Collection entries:
■ ■ ■

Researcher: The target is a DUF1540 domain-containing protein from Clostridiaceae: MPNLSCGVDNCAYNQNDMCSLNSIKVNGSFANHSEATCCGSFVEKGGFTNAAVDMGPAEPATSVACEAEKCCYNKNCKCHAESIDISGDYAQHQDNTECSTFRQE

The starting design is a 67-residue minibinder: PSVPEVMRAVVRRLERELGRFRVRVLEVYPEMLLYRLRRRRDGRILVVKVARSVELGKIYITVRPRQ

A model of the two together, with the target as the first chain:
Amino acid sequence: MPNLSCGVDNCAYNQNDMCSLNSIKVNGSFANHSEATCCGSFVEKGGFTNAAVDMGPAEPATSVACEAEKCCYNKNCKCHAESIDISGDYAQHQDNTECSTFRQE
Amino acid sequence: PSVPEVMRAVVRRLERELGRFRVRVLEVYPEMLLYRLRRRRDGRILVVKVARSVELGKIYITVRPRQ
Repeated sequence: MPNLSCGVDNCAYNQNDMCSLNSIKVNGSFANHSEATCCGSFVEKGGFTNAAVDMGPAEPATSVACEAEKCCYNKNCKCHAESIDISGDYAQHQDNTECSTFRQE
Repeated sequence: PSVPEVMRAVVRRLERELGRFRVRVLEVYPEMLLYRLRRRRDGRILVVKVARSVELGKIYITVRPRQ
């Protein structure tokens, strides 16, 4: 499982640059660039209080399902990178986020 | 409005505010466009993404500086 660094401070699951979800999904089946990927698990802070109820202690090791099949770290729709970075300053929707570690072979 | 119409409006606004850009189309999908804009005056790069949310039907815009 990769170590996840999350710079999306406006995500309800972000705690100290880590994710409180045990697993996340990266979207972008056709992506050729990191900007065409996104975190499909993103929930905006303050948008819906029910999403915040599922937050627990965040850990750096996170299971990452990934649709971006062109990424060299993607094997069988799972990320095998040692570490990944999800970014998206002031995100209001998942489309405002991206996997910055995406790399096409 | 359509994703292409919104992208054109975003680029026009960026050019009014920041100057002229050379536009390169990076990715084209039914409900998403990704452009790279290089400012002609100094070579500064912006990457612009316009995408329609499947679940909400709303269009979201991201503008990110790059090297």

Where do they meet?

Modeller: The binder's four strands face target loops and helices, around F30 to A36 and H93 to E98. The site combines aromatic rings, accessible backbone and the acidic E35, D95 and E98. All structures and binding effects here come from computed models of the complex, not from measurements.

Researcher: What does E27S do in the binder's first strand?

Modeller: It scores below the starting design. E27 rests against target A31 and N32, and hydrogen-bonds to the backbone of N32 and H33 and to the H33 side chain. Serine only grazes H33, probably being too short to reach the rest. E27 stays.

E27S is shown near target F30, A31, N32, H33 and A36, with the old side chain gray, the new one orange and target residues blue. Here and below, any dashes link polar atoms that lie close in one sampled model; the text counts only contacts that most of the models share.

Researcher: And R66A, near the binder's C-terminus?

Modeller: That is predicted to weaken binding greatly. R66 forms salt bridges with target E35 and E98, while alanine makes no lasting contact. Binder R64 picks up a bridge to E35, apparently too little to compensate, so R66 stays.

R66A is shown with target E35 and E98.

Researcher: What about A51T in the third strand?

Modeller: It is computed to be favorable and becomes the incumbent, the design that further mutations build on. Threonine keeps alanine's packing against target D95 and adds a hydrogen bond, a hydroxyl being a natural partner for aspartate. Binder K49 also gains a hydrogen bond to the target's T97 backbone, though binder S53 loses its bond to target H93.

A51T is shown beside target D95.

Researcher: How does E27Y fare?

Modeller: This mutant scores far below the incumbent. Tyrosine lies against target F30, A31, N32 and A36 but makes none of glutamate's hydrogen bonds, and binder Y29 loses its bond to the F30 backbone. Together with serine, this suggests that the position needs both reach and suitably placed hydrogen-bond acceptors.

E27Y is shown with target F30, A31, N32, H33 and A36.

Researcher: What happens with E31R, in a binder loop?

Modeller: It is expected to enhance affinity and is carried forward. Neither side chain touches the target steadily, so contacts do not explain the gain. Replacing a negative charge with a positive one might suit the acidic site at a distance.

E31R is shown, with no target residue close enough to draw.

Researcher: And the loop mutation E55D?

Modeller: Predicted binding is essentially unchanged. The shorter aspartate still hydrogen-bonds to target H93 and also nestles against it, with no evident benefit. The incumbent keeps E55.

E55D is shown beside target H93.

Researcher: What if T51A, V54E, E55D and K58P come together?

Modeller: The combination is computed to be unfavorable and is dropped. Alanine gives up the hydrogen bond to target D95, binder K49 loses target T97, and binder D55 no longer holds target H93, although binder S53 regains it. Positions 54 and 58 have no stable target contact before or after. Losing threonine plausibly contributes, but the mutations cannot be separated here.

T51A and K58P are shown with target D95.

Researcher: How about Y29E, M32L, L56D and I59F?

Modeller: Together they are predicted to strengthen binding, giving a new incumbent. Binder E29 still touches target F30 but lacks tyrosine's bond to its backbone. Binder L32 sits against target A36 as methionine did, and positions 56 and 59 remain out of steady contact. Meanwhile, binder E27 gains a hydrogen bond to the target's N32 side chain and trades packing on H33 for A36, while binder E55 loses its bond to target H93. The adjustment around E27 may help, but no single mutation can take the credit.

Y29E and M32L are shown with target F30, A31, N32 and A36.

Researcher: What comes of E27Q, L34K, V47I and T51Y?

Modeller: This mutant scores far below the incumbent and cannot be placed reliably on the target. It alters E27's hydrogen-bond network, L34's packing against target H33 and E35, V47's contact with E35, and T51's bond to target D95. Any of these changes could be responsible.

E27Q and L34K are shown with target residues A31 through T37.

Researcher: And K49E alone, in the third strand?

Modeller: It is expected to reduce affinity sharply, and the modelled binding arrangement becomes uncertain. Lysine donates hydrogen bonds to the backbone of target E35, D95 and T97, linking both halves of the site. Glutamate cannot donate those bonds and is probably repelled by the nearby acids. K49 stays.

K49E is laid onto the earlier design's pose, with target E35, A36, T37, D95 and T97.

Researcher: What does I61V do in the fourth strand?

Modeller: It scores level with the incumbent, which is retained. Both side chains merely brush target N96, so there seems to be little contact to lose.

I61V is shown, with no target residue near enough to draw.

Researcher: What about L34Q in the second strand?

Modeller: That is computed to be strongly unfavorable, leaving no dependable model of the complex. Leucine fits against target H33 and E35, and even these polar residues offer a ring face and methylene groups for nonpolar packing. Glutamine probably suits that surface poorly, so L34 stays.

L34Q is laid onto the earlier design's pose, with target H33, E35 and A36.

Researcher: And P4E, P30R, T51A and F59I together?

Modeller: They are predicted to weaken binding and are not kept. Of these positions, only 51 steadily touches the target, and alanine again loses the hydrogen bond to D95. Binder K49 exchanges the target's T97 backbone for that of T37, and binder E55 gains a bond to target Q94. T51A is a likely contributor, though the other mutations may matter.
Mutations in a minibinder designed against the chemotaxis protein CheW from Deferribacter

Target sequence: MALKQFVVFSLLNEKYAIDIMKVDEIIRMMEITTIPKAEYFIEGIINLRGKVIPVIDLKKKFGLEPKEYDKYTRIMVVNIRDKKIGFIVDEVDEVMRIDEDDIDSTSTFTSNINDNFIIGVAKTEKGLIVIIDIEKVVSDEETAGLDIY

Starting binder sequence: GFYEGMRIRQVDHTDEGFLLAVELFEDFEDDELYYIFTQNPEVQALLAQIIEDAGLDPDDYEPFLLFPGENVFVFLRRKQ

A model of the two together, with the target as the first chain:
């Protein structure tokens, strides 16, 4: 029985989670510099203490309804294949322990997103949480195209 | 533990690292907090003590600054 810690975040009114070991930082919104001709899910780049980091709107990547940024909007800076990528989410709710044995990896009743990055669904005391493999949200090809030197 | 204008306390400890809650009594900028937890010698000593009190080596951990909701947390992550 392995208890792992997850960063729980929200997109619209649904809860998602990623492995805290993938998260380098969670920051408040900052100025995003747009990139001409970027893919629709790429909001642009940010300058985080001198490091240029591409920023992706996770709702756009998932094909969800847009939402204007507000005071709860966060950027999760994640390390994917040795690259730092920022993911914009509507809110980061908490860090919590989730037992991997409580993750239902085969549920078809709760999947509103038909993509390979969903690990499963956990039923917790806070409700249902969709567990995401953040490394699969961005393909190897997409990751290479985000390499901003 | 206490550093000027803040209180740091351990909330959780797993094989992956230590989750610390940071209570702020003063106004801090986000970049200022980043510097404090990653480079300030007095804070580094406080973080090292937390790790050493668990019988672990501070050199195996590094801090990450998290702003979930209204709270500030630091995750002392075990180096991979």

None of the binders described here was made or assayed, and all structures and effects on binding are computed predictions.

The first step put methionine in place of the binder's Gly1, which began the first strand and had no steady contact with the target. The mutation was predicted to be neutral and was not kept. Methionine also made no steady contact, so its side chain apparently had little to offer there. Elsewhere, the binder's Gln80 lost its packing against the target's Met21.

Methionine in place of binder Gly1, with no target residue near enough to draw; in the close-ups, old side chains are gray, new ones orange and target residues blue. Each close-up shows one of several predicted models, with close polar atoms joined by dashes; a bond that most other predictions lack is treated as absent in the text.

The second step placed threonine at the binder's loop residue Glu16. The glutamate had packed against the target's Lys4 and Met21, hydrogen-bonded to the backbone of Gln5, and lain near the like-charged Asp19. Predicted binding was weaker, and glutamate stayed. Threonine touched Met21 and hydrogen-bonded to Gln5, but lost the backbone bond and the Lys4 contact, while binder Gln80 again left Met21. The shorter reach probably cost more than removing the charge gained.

■ ■ ■

■ **TASK TO COMPLETE**
Answer with a number only: how many lines above have the word "makes"?

■ **RESPONSE AREA**
2